And so, the Premier League is done for another year. Celebrate/console yourselves with a quiz about the connections between the teams playing this weekend...
How did you get on?
Premier League 14th; Europa League Last 32; FA Cup Quarter-finals; Carling Cup Fourth round
Manager Tony Pulis (since June 2006) Odds on being first out of his job 33-1 (15th)
Transfers in Jamie Ness (Rangers), Michael Kightly (Wolves), Geoff Cameron (Houston Dynamo)
Transfers out Andrew Davies (Bradford), Danny Collins (Nottingham Forest), Jonathan Woodgate (Middlesbrough)
Stoke and Tony Pulis have been proving people wrong since promotion in 2008 and it is a fool's errand to tip them for relegation but...
You cannot hope to retain your placing in the Premier League without improving, because the influx of money means the trend is for the standard of clubs in the division to rise continually, regardless of the odd blip. And until the acquisition of Michael Kightly Stoke had failed to strengthen.
Fourteenth looks respectable enough but 45 points is only a couple of wins above the traditional safety mark. The lack of improvement could be the difference between holding on to those wins - or more - and losing them.
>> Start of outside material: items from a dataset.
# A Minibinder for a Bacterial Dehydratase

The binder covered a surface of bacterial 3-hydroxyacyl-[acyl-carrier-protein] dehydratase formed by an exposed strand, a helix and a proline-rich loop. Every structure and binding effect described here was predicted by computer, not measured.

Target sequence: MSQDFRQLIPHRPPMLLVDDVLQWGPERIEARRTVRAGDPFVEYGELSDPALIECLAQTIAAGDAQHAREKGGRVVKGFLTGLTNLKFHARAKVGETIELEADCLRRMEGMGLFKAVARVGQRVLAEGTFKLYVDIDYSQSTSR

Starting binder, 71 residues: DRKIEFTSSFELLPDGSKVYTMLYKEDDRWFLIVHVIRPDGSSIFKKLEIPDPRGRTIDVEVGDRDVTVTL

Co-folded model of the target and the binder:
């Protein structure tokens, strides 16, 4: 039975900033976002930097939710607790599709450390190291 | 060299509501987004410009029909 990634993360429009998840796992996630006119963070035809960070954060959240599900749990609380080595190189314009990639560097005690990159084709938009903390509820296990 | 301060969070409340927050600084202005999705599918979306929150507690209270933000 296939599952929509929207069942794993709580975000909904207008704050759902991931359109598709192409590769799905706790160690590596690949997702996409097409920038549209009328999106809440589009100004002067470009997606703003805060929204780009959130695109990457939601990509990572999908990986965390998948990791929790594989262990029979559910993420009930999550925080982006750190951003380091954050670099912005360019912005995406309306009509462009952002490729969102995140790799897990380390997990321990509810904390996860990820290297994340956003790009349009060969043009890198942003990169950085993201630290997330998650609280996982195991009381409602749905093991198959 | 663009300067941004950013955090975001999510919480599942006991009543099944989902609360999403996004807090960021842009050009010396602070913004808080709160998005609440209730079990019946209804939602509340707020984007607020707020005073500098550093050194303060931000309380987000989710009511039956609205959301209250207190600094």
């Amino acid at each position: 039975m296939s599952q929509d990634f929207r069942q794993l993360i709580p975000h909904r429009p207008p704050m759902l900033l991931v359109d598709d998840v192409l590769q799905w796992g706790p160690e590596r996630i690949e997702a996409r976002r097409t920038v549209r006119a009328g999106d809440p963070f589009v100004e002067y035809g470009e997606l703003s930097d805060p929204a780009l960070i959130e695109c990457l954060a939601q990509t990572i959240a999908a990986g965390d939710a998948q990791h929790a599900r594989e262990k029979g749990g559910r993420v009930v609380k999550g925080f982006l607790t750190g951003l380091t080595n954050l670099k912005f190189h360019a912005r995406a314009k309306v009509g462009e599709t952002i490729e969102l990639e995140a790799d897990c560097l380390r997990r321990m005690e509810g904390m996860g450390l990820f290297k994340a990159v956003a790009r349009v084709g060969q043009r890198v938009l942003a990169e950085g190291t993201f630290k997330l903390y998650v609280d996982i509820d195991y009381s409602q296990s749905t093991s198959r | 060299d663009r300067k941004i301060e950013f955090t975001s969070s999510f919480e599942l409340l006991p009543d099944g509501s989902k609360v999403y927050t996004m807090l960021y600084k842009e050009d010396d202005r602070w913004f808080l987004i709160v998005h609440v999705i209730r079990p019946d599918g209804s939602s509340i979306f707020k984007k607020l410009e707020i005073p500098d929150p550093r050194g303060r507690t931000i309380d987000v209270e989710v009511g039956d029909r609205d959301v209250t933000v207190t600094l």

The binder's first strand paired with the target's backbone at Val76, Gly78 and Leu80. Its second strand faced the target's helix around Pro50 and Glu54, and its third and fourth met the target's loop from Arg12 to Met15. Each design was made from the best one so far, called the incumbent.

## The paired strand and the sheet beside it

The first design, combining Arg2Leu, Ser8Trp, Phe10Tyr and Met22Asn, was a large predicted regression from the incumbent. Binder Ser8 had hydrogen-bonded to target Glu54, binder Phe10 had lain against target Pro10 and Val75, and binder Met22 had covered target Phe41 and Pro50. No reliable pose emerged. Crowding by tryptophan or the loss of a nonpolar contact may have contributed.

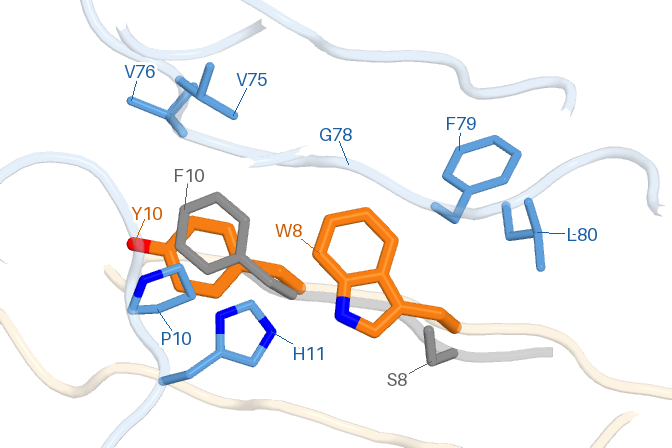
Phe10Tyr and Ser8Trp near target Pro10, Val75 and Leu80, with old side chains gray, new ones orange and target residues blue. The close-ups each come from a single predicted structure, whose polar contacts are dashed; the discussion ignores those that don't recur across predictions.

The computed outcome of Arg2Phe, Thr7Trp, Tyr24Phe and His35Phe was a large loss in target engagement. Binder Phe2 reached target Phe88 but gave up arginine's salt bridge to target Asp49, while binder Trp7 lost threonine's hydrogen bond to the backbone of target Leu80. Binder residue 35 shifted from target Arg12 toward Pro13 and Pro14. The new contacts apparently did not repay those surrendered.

And Stoke's points totals have been 45, 47, 46, 45 - tightly packed, diminishing slightly of late, like their league placings: 12, 11, 13, 14. The odds are against their doing that much better and sooner or later they will surely do a touch worse.
To Pulis's advantage, we have all six teams promoted since 2011 plus Wigan as obvious candidates for the drop, and bookmakers price Villa, Fulham, Sunderland and West Brom too as short as 8-1. They also have self-belief and experience of pulling clear of previous mid and early-season struggles.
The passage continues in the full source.